Reporting its work in the journal Electrophoresis ("Analysis of fullerene-based nanomaterial in serum matrix by CE"), this research team used capillary electrophoresis, a standard laboratory tool, to analyze a wide variety of concentrations of carboxyfullerene, a water-soluble nanoparticle related to buckyballs, and dendrofullerene, a larger, hybrid nanoparticle combining the features of a buckyball with the highly-branced polymer chains found in dendrimers.
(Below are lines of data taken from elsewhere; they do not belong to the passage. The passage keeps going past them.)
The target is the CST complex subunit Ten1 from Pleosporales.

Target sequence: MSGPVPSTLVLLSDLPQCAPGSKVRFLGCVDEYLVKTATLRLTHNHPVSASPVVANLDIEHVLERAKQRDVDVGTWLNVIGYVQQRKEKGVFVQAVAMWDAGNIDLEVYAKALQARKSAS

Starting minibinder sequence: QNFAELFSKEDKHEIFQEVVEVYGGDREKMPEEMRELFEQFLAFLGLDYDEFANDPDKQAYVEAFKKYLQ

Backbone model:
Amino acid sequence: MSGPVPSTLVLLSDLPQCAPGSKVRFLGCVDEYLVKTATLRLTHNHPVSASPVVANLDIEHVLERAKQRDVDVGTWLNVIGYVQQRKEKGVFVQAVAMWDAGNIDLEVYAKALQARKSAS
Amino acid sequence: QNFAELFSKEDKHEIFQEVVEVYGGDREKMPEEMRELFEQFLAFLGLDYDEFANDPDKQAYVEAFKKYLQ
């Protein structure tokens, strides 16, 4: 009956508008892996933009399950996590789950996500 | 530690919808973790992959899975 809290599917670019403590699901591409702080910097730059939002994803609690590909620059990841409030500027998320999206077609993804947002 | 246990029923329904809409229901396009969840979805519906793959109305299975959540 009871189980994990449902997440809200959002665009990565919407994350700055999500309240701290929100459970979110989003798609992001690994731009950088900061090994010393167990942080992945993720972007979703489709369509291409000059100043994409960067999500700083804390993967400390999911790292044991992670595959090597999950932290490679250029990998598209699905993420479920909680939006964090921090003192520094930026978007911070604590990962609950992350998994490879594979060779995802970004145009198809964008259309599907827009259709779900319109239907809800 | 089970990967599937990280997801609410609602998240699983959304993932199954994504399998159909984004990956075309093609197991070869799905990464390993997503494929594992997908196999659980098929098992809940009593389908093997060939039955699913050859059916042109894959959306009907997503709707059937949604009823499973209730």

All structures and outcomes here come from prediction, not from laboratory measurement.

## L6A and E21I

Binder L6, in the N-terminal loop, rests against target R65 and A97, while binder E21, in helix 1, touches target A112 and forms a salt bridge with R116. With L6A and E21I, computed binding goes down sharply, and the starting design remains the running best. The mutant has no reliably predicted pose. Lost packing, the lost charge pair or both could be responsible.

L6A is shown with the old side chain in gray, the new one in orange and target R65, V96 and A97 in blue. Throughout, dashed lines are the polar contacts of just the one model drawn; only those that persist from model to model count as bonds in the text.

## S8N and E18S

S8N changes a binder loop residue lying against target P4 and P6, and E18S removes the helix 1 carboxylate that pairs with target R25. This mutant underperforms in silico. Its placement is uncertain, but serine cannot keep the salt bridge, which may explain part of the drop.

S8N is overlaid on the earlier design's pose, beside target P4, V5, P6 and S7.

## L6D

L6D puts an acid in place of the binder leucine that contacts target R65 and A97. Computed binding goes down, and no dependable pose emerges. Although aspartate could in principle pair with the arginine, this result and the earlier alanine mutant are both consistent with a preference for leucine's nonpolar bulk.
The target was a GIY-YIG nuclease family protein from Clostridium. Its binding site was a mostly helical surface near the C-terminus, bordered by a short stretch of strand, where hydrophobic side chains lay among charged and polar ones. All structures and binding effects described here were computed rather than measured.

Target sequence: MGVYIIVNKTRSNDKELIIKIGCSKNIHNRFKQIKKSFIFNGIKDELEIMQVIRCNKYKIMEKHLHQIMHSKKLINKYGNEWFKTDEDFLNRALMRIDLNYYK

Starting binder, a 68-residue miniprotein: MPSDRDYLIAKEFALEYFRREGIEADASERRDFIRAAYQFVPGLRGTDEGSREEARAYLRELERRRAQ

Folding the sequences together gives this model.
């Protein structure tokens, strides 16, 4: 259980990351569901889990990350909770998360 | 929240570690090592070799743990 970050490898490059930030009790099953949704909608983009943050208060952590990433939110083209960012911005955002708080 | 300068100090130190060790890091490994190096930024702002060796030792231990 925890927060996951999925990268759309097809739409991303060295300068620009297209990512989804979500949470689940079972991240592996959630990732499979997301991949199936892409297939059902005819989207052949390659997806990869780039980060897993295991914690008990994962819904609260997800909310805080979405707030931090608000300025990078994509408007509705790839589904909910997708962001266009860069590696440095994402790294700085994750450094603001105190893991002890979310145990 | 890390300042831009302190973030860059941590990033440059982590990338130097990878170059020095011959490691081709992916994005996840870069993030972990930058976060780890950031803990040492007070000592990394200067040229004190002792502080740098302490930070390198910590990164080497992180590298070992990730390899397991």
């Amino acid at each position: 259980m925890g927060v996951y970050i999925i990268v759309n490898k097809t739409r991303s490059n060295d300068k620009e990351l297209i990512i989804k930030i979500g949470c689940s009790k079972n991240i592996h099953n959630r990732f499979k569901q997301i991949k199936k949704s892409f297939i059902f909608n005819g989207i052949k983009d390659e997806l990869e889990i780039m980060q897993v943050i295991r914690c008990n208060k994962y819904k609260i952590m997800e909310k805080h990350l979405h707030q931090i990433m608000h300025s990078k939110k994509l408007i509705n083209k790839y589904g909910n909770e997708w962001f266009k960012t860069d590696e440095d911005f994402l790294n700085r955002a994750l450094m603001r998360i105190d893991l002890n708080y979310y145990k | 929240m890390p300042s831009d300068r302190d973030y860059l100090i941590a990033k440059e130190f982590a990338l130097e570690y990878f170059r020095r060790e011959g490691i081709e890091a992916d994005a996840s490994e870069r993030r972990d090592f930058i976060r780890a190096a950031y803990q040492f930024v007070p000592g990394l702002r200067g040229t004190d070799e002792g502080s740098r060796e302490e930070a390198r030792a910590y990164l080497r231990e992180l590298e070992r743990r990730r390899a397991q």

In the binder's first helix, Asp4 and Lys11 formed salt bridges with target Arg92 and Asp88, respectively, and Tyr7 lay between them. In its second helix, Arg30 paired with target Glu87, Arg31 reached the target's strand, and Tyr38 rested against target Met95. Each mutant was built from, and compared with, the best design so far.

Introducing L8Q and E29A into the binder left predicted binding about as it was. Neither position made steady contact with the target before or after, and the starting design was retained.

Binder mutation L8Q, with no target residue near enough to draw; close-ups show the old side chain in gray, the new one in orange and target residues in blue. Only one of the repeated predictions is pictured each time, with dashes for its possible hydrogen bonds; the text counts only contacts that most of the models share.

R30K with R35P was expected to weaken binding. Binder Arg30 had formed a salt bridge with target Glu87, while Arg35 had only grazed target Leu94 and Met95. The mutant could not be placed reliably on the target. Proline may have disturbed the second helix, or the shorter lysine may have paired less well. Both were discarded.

Several research groups are developing these two nanoparticles for human biomedical applications.
For their analysis, the researchers explored the use of two different variants of capillary electrophoresis: capillary zone electrophoresis (CZE), the simplest and fastest form of capillary electrophoresis, and micellar electrokinetic chromatography (MECK), a slightly more complex and slower version of the basic electrophoresis method that uses an added surfactant to increase separation among closely related molecules.
These studies showed that the simpler CZE technique was both faster and more successful at separating and quantifying both types of nanoparticles that had been spiked into human serum samples. Furthermore, CZE was capable of producing a signal proportional to nanoparticle concentrations ranging from 0 to 500 micrograms per milliliter. The lower limit of detection ranged from 0.5 to 6 micrograms per milliliter.